Among the three aptamers developed in this study, aptamer 1 exhibited the best binding affinity to USE1, with a dissociation constant of 10 nM. To reduce synthesis costs and improve tissue penetration and structural stability, aptamer 1 was truncated to aptamer 1e, which demonstrated similarly high binding affinity. Aptamers 1 and 1e effectively interacted with USE1 in vitro and in vivo based on immunoprecipitation assays and could identify lung cancer tissues with 100% sensitivity and 80% specificity based on ELONA. These results confirm that aptamers 1 and 1e are effective detectors of the USE1 protein not only in vitro and in lung carcinoma cell lines but also in actual patient cancer tissues, underscoring their potential for clinical application in lung cancer diagnostics.
RCA is a method in which nucleic acids are synthesized using a circular template [25]. This technique is not only used to amplify and subsequently detect analyte molecules but also to generate functionally active nucleic acids that mediate the detection of other biotargets [26]. Self-assembled DNAMS was produced via RCA with several functionalized dNTPs, which can exhibit DNAMS fluorescence and allow the attachment of other functional moieties through strong interactions, such as chemical conjugation or biotin–streptavidin interaction [25, 26].
Building on this technology, we developed a USE1-targeting aptamer detection kit using self-assembled biotin-modified DNAMS and STA-QD conjugation. This kit enables successful identification of the USE1-associated aptamer 1 through simple visual inspection, offering a promising tool for early and effective lung cancer diagnosis. This integration of STA-QD DNAMS with a USE1-targeted aptamer implies the potential for sophisticated diagnostic applications in lung cancer, potentially improving clinical outcomes through early detection.
In this study, aptamers targeting USE1, a critical biomarker for lung cancer, were successfully developed and validated.
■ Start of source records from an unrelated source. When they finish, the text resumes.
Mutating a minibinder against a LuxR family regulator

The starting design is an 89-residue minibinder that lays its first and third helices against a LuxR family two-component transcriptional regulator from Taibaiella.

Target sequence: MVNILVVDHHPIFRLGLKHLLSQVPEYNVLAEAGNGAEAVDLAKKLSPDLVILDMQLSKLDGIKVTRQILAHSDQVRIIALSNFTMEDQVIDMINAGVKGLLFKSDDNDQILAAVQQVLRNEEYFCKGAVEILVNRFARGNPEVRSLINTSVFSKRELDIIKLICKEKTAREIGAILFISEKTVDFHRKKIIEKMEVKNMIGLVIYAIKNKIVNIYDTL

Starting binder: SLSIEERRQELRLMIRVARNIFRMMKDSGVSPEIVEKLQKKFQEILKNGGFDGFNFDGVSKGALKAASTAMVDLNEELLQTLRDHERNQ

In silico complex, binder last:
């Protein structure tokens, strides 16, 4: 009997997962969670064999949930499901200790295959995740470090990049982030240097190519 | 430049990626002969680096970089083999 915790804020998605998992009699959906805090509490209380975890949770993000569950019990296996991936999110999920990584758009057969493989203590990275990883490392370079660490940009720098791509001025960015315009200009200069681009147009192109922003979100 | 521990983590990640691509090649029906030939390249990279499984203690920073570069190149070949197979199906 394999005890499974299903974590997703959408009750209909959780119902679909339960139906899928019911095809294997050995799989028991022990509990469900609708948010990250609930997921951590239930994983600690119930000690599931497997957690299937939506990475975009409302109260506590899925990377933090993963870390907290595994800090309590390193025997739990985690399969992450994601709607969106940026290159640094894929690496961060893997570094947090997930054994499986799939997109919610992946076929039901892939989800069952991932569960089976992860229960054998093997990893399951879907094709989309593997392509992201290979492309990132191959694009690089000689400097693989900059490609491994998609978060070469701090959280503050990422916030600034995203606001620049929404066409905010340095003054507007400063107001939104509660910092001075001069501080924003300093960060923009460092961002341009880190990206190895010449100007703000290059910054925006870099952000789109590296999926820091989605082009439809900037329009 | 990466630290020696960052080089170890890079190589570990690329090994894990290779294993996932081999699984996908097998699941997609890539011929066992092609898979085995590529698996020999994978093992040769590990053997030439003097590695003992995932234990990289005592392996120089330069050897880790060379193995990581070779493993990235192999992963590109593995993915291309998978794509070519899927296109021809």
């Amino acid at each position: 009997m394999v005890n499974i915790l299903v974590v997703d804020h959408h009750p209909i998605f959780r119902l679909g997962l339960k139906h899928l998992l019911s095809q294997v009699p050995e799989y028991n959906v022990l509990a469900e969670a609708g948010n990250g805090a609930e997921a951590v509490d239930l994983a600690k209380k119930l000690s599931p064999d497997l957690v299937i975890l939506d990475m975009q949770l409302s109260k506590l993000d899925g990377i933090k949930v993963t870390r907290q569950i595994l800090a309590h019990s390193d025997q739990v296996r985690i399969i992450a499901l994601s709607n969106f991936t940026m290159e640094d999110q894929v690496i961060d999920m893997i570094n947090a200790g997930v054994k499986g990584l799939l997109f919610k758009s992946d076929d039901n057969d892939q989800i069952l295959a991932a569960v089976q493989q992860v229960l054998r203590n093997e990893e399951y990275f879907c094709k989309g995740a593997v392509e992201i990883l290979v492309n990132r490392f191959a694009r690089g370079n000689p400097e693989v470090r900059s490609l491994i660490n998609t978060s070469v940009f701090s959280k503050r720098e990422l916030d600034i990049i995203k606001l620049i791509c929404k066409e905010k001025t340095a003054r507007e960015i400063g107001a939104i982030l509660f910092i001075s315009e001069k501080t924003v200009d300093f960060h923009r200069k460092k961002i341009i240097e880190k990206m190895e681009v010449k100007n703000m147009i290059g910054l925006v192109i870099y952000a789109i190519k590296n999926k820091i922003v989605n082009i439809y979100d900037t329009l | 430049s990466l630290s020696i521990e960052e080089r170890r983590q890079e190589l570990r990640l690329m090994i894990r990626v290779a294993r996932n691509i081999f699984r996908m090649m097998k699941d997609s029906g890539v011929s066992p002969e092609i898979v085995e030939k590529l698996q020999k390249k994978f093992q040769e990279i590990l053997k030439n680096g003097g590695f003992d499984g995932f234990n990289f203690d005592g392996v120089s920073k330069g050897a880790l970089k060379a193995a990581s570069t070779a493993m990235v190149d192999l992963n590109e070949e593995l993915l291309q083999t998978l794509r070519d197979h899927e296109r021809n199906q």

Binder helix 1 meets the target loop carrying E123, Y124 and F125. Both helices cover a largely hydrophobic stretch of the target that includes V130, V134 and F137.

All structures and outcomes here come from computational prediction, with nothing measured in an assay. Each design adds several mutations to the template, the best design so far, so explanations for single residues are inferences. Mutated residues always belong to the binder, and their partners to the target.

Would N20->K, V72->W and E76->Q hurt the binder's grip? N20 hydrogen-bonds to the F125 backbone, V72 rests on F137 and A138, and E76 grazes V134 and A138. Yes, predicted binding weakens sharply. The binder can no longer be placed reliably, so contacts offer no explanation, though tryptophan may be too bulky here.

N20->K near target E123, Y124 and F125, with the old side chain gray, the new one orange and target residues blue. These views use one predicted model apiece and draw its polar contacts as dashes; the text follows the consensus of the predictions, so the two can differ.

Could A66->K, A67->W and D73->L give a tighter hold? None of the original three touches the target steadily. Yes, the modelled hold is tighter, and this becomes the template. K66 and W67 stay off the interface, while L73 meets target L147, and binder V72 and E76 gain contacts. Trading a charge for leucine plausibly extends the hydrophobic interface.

Aptamer 1 and its truncated form, Aptamer 1e, exhibited high binding affinity and specificity to USE1, demonstrating effectiveness in various in vitro assays and in distinguishing lung cancer tissues from non-tumoral samples. The integration of these aptamers into a newly formulated diagnostic kit, utilizing RCA-generated, biotin-modified DNA microstructures with STA-QD conjugation, marks a significant advancement in lung cancer diagnostics. This kit, designed for simple visual inspection, is characterized by high sensitivity and specificity, and has the potential to substantially enhance the early detection and treatment of lung cancer. Overall, this approach could be transformative, setting a new standard for biomarker-based diagnostics and potentially decreasing the mortality rate of lung cancer through earlier intervention.